60 Prozent aller Befragten wünschen sich die ÖVP und 48 Prozent die SPÖ in der nächsten Regierung. Auf den Plätzen folgen die FPÖ mit 37 Prozent, die NEOS mit 33 Prozent und die Grünen mit 27 Prozent. Die Befragten wurden dabei gebeten, zumindest zwei Parteien zu nennen, die sie gerne in der nächsten Regierung sehen würden.

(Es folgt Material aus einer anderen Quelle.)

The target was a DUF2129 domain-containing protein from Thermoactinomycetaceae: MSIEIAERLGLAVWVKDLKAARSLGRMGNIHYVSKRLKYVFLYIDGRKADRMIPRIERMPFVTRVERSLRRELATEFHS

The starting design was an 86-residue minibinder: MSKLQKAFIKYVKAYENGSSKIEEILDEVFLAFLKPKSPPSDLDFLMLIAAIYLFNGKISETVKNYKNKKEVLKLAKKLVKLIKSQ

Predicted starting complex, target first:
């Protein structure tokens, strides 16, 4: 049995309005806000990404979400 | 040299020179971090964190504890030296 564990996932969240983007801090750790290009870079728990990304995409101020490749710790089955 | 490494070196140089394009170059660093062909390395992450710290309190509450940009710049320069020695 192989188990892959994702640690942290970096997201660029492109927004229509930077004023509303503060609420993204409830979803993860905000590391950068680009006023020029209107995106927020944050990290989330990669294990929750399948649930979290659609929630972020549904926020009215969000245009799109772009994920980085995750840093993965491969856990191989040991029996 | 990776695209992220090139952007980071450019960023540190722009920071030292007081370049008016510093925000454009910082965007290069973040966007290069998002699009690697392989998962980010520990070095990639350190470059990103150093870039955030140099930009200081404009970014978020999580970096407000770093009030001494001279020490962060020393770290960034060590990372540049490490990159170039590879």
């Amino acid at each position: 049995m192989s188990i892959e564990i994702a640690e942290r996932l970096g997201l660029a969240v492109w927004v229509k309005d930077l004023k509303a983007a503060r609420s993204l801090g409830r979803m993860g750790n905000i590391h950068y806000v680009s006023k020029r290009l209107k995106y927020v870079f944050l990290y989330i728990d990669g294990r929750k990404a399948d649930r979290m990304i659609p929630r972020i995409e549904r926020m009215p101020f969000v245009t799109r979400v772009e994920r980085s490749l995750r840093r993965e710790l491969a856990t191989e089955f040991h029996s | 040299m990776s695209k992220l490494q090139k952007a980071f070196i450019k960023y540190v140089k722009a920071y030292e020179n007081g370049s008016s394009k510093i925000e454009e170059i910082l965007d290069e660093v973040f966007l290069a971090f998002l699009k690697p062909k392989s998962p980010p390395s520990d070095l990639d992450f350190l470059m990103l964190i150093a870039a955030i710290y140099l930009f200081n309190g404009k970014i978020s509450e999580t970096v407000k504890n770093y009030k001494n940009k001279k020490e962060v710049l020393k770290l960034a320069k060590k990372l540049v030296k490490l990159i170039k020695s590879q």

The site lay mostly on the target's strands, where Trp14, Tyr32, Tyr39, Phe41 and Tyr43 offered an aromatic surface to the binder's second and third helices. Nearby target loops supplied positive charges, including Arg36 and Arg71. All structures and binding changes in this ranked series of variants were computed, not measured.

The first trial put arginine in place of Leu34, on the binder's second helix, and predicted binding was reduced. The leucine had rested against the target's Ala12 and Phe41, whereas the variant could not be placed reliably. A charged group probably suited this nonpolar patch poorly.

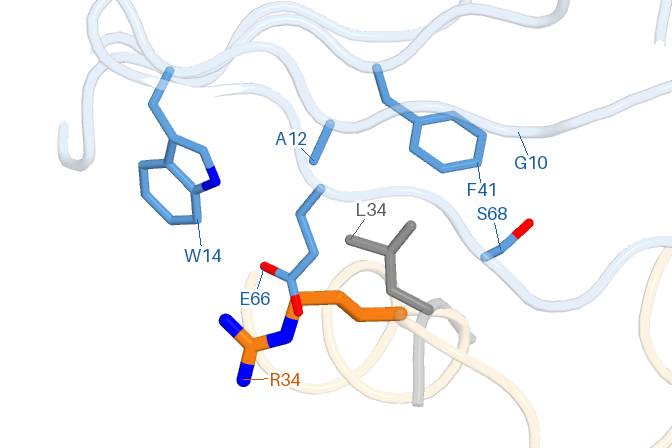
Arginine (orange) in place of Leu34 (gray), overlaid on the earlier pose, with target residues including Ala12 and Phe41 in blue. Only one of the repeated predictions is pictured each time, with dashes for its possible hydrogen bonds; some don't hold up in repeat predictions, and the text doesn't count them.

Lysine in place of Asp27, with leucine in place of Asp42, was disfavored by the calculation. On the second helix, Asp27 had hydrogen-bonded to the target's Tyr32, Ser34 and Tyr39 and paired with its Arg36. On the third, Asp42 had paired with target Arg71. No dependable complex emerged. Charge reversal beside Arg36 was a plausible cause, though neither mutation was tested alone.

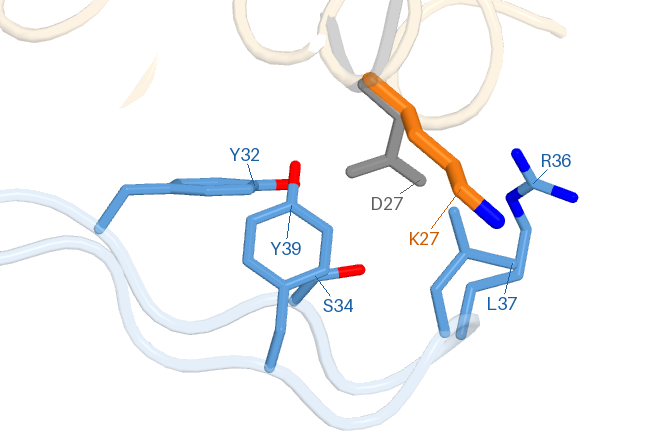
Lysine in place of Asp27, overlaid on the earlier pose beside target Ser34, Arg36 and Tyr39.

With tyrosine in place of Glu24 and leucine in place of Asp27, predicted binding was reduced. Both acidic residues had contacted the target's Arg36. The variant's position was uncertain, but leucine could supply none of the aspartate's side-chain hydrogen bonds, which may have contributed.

Wie die Konstellation aber genau aussehen soll, darüber gehen die Meinungen auseinander. Wähler der FPÖ haben laut Foresight eine klare Präferenz für eine Koalition mit der ÖVP. Über 60 Prozent können sich das vorstellen, immerhin 17 Prozent noch mit der SPÖ. Wähler der ÖVP wünschen sich vor allem NEOS (40 Prozent) und SPÖ (39 Prozent), aber nur knapp ein Viertel (26 Prozent) sind für eine Koalition mit der FPÖ. Was auffällt: Nur jeder Fünfte würde die Arbeit mit dem bisherigen Regierungspartner, den Grünen, fortsetzten. SPÖ-Wähler wünschen sich am häufigsten eine Zusammenarbeit mit der ÖVP (46 Prozent) gefolgt von NEOS (35 Prozent) und Grünen (34 Prozent).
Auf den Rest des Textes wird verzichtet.